The film is slow to get moving and the first 20 minutes, introducing then-Major Fawcett (Charlie Hunnam), his wife Nina (Sienna Miller) and son Jack (Tom Mulheron; portrayed later in the film by Bobby Smalldridge and as a teenager by Tom Holland) are spent in Fawcett’s posting in rural Ireland. This sequence does little to advance either plot or characters, and the pacing would be improved by shortening it. At one or two points the film seems to be setting up plot elements - Nina’s suggestion that she join her husband on his next trip, for example - which are then left unresolved.

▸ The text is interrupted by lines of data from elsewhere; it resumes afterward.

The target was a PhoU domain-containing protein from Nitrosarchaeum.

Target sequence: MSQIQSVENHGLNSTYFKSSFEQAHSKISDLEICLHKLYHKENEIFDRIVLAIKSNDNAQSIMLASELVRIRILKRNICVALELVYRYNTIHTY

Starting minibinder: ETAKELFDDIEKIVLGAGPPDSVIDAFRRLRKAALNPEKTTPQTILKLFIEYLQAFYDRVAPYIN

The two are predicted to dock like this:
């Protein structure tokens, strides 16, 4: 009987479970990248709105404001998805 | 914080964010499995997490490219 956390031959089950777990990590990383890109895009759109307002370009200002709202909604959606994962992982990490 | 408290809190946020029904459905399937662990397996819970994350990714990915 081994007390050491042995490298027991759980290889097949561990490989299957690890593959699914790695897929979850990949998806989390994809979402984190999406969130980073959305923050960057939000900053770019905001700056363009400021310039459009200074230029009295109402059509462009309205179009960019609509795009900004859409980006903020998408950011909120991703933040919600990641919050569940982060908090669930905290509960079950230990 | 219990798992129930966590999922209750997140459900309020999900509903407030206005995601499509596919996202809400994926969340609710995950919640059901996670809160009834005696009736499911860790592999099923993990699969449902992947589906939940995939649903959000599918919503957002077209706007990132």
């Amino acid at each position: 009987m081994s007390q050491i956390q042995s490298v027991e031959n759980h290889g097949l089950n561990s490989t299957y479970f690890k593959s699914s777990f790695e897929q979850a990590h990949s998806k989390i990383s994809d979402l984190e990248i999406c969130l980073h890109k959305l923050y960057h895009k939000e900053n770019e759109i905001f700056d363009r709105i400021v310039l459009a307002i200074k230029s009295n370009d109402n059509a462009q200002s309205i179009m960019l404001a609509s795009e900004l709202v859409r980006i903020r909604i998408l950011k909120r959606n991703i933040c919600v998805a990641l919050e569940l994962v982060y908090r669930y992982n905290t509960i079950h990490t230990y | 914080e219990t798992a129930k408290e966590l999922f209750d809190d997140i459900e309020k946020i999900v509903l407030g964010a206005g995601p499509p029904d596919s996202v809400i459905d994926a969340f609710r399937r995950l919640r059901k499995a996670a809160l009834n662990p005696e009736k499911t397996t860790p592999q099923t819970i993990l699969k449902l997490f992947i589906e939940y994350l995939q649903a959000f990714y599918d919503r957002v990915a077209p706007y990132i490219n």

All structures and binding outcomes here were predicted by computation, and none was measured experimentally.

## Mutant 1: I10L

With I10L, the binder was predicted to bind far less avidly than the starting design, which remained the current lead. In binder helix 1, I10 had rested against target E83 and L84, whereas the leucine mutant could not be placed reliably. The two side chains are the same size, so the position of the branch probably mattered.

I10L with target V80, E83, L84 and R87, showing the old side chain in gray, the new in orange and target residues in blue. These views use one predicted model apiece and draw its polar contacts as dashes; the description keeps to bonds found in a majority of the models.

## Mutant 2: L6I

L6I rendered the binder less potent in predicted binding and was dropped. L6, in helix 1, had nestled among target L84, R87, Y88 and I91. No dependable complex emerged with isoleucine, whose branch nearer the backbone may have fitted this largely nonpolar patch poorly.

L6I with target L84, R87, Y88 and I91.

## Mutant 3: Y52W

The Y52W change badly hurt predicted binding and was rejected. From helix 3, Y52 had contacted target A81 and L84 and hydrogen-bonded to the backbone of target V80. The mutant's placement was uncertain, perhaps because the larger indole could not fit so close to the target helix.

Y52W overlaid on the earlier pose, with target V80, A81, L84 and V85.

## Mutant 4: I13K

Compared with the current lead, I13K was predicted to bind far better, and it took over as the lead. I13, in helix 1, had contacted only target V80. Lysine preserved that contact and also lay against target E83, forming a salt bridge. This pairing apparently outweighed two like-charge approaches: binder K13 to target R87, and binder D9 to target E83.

Hunnam gives a compelling performance as a man railing against the bigotry of his time and yet simultaneously embodying it as a white explorer in a place already well-known to its inhabitants. Miller also portrays the complexity of her character with aplomb, and the two leads have an on-screen chemistry which adds poignancy to Fawcett’s predicament, torn between a family that he loves and a quest that has become an obsession.
Robert Pattinson’s portrayal of Henry Costin, Fawcett’s principal companion on his first two expeditions, is decent enough, but looks a bit lacklustre in comparison to Hunnam and Miller. Tom Holland gives a strong performance as Jack Fawcett, who accompanies his father on his last expedition.
Darius Khondji’s cinematography is strong throughout, with great sensitivity to landscape and colour. Worth particular attention is the depiction of the First World War - which breaks out between Fawcett’s second and third voyages - including a harrowing depiction of a gas attack. The entire film has a slightly surreal quality, as if reflecting the protagonist’s debatable sanity, a sensation that is amplified by Christopher Spelman’s very spare score, leaving the audience with nothing between us and the sounds of the jungle.
This is an entertaining and thought-provoking piece of cinema, and well worth a watch.